**What the task requires**
Among the lines below, some may contain the string "hardly". Say how many do, and give nothing besides the number.

Dataset excerpts:
:::::
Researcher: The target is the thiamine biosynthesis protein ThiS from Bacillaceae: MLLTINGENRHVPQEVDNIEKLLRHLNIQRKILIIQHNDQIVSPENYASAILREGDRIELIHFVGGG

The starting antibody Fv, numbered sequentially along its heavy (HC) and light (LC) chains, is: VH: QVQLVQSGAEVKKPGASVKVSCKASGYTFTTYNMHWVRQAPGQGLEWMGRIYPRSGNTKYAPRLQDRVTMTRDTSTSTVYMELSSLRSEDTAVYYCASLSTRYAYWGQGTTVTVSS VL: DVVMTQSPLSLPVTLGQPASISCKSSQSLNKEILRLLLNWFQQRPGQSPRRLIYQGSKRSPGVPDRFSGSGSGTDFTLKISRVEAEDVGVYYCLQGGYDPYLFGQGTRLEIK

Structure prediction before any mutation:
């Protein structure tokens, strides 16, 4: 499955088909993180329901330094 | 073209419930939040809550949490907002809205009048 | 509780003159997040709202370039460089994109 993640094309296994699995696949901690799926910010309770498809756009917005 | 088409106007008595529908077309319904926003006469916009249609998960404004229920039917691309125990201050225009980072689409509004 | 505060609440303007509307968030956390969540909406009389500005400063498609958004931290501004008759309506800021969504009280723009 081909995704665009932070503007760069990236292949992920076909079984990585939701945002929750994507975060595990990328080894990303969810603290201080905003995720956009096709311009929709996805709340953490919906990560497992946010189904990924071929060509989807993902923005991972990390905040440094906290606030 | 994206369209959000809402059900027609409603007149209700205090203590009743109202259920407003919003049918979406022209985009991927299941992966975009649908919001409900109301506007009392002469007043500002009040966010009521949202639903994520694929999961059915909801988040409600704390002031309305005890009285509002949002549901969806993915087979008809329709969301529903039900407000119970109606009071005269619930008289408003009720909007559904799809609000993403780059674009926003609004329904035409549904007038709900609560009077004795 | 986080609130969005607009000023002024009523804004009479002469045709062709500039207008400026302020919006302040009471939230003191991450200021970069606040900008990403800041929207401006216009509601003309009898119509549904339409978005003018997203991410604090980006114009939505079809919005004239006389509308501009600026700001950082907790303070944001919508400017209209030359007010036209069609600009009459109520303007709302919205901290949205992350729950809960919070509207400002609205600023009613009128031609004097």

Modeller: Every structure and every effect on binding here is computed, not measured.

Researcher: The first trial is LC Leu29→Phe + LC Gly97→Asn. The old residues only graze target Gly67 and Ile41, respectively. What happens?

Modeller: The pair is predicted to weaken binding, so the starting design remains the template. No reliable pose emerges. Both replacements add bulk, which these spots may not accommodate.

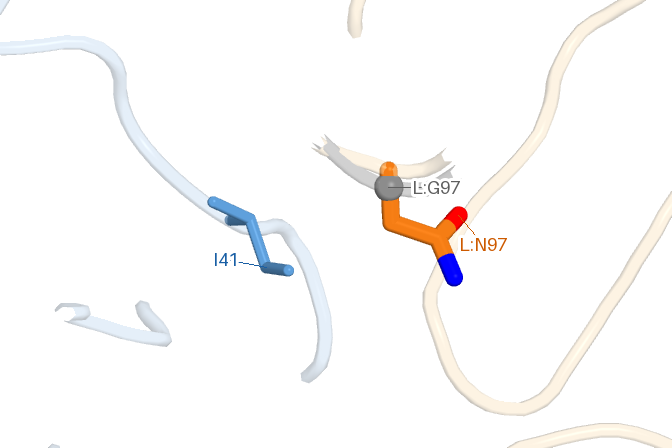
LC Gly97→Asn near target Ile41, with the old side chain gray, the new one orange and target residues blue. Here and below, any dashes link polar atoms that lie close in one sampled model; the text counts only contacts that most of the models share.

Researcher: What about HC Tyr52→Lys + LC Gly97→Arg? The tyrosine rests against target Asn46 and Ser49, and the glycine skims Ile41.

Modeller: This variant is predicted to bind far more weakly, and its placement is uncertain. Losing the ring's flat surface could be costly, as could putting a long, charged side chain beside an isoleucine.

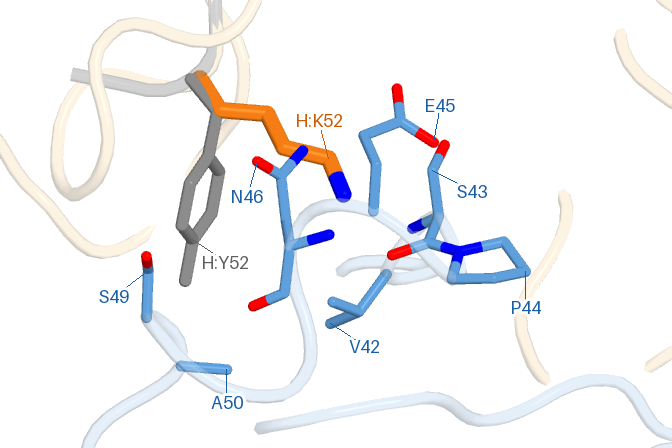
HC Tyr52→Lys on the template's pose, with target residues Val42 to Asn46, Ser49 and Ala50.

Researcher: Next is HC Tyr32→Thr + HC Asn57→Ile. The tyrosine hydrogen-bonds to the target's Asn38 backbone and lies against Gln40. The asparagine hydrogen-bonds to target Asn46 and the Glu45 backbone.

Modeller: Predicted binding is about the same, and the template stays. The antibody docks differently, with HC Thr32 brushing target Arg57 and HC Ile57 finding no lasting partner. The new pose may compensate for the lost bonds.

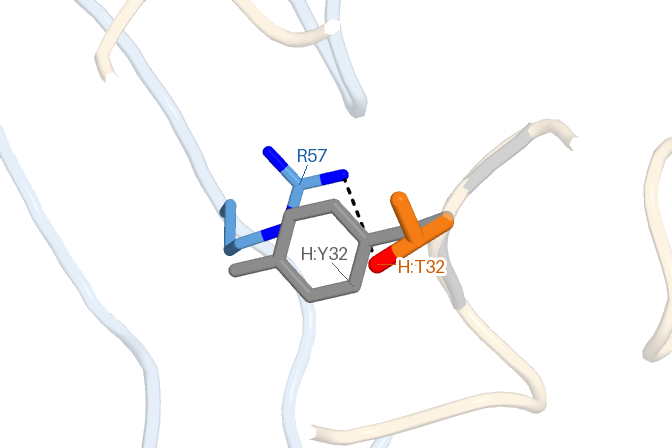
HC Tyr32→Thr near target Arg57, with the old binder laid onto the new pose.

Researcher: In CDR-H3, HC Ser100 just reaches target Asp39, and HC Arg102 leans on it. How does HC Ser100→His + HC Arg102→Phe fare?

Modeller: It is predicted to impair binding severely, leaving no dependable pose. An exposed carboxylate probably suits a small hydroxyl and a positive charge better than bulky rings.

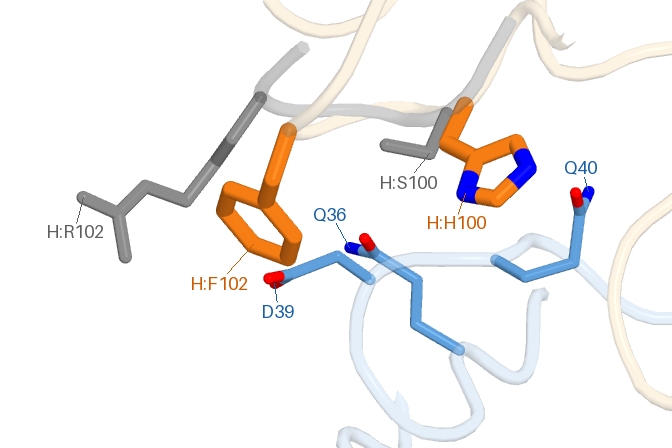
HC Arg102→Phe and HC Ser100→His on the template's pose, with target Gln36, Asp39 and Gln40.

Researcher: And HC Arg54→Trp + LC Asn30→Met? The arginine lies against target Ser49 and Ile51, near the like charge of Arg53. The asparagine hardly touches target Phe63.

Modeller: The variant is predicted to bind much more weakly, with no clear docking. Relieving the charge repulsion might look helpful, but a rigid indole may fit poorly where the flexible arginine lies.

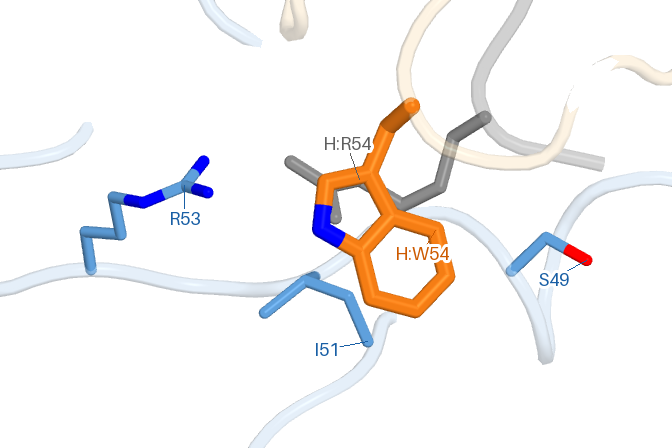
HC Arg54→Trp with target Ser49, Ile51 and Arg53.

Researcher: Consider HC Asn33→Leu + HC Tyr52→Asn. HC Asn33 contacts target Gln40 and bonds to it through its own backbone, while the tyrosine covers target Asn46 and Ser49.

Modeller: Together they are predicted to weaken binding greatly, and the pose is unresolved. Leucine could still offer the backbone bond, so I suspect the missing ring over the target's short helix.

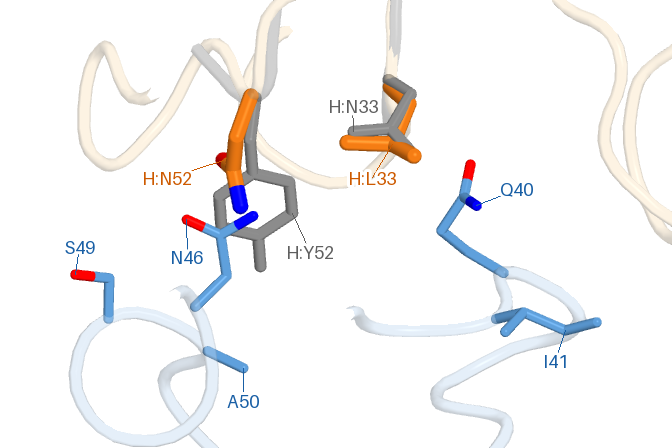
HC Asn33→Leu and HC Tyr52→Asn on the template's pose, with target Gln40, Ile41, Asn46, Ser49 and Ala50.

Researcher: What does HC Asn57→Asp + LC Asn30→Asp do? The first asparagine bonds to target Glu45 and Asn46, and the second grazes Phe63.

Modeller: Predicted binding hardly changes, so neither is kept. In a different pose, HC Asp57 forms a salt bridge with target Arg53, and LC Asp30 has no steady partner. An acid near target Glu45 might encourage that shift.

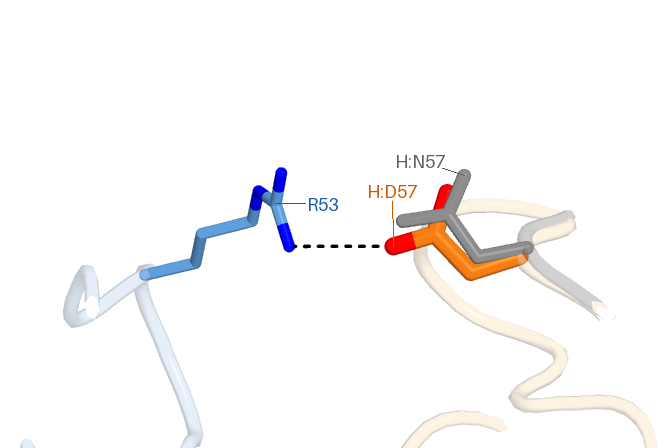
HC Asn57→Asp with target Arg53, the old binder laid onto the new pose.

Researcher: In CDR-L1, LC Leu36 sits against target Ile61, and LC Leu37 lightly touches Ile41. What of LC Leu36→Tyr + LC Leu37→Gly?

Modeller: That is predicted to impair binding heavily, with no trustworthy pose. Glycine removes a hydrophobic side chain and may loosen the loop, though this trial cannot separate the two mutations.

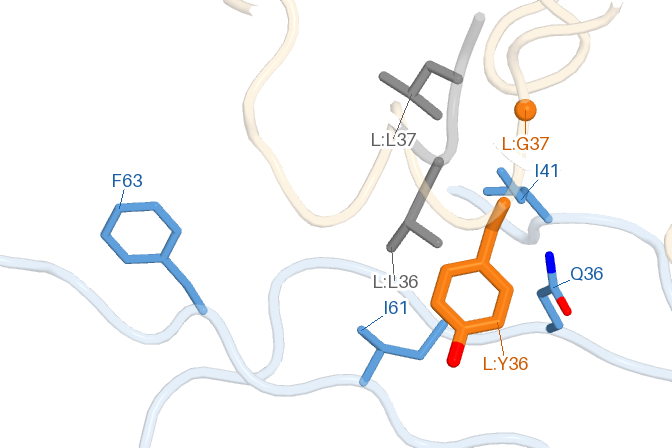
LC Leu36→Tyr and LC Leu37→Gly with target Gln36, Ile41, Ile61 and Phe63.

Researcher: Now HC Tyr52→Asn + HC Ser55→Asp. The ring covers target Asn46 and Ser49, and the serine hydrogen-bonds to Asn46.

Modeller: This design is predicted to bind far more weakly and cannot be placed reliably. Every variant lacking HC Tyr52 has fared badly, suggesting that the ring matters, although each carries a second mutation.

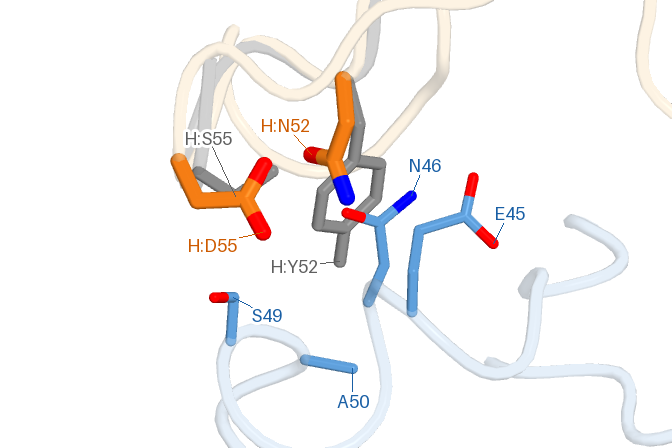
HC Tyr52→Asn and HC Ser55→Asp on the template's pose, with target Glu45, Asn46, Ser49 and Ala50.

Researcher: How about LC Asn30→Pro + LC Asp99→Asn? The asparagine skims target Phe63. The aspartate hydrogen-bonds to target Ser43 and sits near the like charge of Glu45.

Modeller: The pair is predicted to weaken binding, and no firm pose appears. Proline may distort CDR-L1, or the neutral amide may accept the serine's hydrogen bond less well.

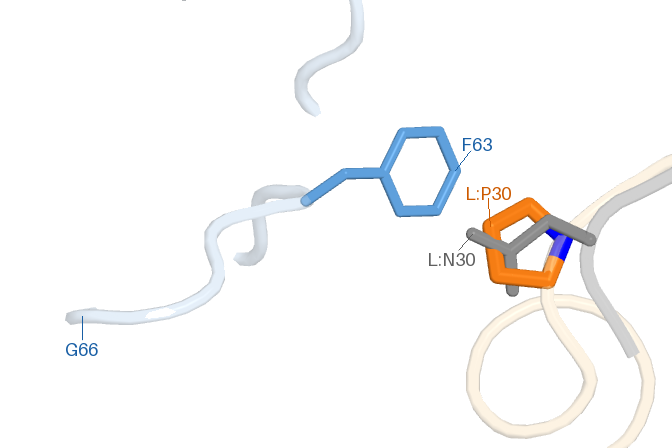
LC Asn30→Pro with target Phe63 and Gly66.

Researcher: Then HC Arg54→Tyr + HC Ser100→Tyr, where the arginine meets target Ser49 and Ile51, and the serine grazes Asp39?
:::::
**Task output**
2